On August 21, 2017, we experienced “The Great American Eclipse.” Fourteen states throughout middle America were included in a 70-mile-wide path called the path of totality. It was only in this path that one would be able to see a “total” eclipse of the sun. Where I live, in Knoxville Tennessee, we were getting something like 98% totality, so it was still pretty exciting.
I left work early so that I could get home about an hour before the time that totality was estimated to occur. My 5-year-old had his eclipse glasses, my 2-year-old was fascinated with the shadow box that she (we) made, and we did everything we could to make sure we were equipped to see the big event.
We gathered out to our deck, which had a perfect unobstructed view, and we waited. You could just feel the excitement mount as the sky began to darken, and you could sense that something amazing was about to happen.
And then, as the moon traveled those last few inches across the face of the fiery ball, it finally happened. Totality.

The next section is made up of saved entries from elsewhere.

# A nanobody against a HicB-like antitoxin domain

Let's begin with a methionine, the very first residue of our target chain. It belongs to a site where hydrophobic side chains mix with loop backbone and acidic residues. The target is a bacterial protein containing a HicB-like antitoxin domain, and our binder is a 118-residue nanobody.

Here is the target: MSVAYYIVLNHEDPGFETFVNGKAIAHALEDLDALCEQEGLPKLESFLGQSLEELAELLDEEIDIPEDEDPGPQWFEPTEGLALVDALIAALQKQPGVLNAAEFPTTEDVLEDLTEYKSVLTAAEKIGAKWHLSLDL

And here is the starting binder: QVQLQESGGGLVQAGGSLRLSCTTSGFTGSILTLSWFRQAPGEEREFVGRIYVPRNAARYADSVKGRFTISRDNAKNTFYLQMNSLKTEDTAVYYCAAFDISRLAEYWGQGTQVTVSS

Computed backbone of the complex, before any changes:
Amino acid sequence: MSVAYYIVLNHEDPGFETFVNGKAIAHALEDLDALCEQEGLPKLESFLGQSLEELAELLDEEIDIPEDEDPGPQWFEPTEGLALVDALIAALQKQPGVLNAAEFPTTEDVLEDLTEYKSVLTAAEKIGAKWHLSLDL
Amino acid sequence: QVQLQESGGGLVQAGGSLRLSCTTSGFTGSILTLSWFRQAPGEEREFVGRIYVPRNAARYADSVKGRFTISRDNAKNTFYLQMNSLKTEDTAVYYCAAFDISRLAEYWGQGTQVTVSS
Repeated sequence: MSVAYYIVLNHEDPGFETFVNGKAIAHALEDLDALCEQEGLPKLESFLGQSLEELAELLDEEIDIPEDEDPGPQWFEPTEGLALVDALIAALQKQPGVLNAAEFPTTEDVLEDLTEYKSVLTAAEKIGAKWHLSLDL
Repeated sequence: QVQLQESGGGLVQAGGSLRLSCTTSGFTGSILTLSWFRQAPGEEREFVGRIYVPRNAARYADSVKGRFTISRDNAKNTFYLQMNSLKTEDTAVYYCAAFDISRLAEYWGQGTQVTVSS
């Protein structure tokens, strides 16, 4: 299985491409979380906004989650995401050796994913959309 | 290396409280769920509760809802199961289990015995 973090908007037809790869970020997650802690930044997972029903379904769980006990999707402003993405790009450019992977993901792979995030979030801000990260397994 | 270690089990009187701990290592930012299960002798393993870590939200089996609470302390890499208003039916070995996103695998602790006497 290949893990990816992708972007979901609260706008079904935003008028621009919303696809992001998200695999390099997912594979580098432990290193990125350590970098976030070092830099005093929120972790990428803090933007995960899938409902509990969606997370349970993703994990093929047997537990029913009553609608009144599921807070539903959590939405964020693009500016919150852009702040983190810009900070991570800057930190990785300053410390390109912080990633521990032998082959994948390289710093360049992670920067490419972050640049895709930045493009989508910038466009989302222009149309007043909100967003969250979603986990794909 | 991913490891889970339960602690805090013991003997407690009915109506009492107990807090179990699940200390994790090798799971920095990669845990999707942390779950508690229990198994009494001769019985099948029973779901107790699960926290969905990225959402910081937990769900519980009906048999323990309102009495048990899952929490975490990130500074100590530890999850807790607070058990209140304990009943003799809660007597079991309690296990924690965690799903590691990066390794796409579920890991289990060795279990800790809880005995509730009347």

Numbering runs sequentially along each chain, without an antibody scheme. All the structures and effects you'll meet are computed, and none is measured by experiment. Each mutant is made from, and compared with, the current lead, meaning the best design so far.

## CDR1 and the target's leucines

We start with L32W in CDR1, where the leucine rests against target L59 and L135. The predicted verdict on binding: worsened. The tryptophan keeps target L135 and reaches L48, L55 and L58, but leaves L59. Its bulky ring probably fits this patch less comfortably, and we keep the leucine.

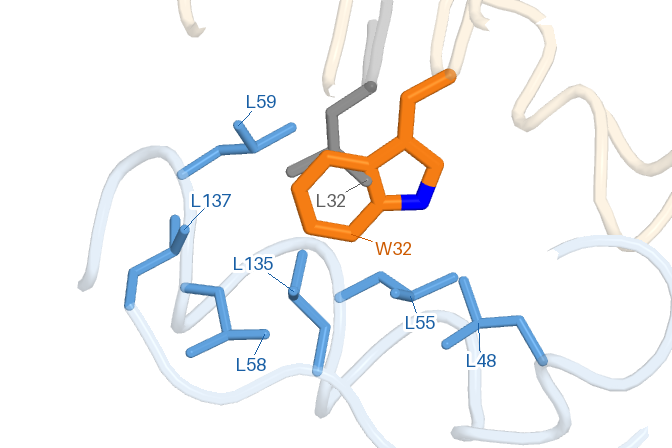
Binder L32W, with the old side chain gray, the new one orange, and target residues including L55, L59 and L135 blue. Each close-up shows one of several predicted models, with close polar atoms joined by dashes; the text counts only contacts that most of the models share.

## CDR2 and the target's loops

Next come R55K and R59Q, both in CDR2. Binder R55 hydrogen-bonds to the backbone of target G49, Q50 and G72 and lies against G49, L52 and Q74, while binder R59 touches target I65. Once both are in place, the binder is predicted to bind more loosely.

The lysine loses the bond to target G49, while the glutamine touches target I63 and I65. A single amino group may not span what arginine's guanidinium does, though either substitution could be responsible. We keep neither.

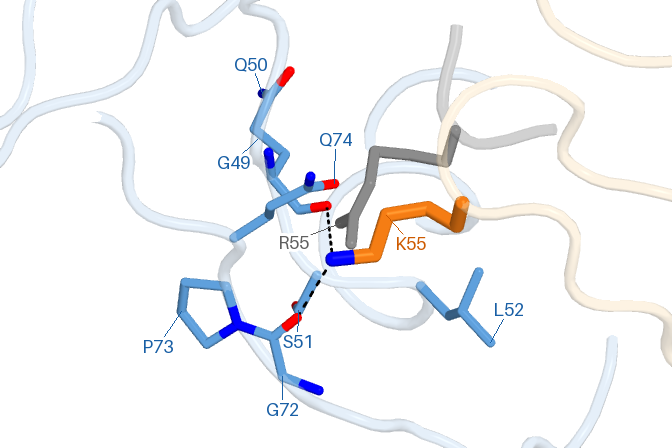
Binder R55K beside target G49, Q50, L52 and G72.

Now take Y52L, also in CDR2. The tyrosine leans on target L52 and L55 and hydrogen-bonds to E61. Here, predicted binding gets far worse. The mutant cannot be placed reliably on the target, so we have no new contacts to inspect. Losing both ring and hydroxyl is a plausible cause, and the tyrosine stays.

At that moment, I found myself being overwhelmed. Not by the majesty of the mighty eclipse, but by the fact that I couldn’t decide what to look at. Should I focus on watching the moon cross the sun, or should I look at how the day had suddenly turned to night at 2:36 pm? Should I take in the fact that the temperature had dropped, and the crickets started to chirp? Or should I observe my wife and kids and their expressions as they each were having their own experience? For a moment, it’s like I was short-circuiting and couldn’t focus on any single part of the event because I was trying to take it all in.
And then, just as quickly as it started, the moon revealed the light of the sun, and it was over. And I found myself being consumed with an almost sadness because I felt like I had missed it. I was so busy trying to take in everything that was happening, that I couldn’t truly experience any one part of it.
And I think that this is sometimes how I live life. There are so many different moving parts to life that I want to pay attention to, but it prevents me from being fully present in any one aspect. My attentions are divided continuously between my marriage, my kids, my work, our finances, our future, our schedule, my health…I mean, how can I possibly shut it all down long enough to be fully dialed into any one thing? Where do I focus?
The thing that helps me is to remember that God wants us to keep our eyes on Him… our thoughts on Him… and He’ll help us navigate through all the other stuff.
Matthew 6:33 says “But seek first His Kingdom and His righteousness, and all these things will be given to you as well.” Matthew 14 talks about Peter getting out of the boat to walk on water to meet Jesus. When he sees the wind and the waves, he gets consumed with fear and begins to sink, but Jesus reaches out to save him and simply says “why did you doubt?” (30-31).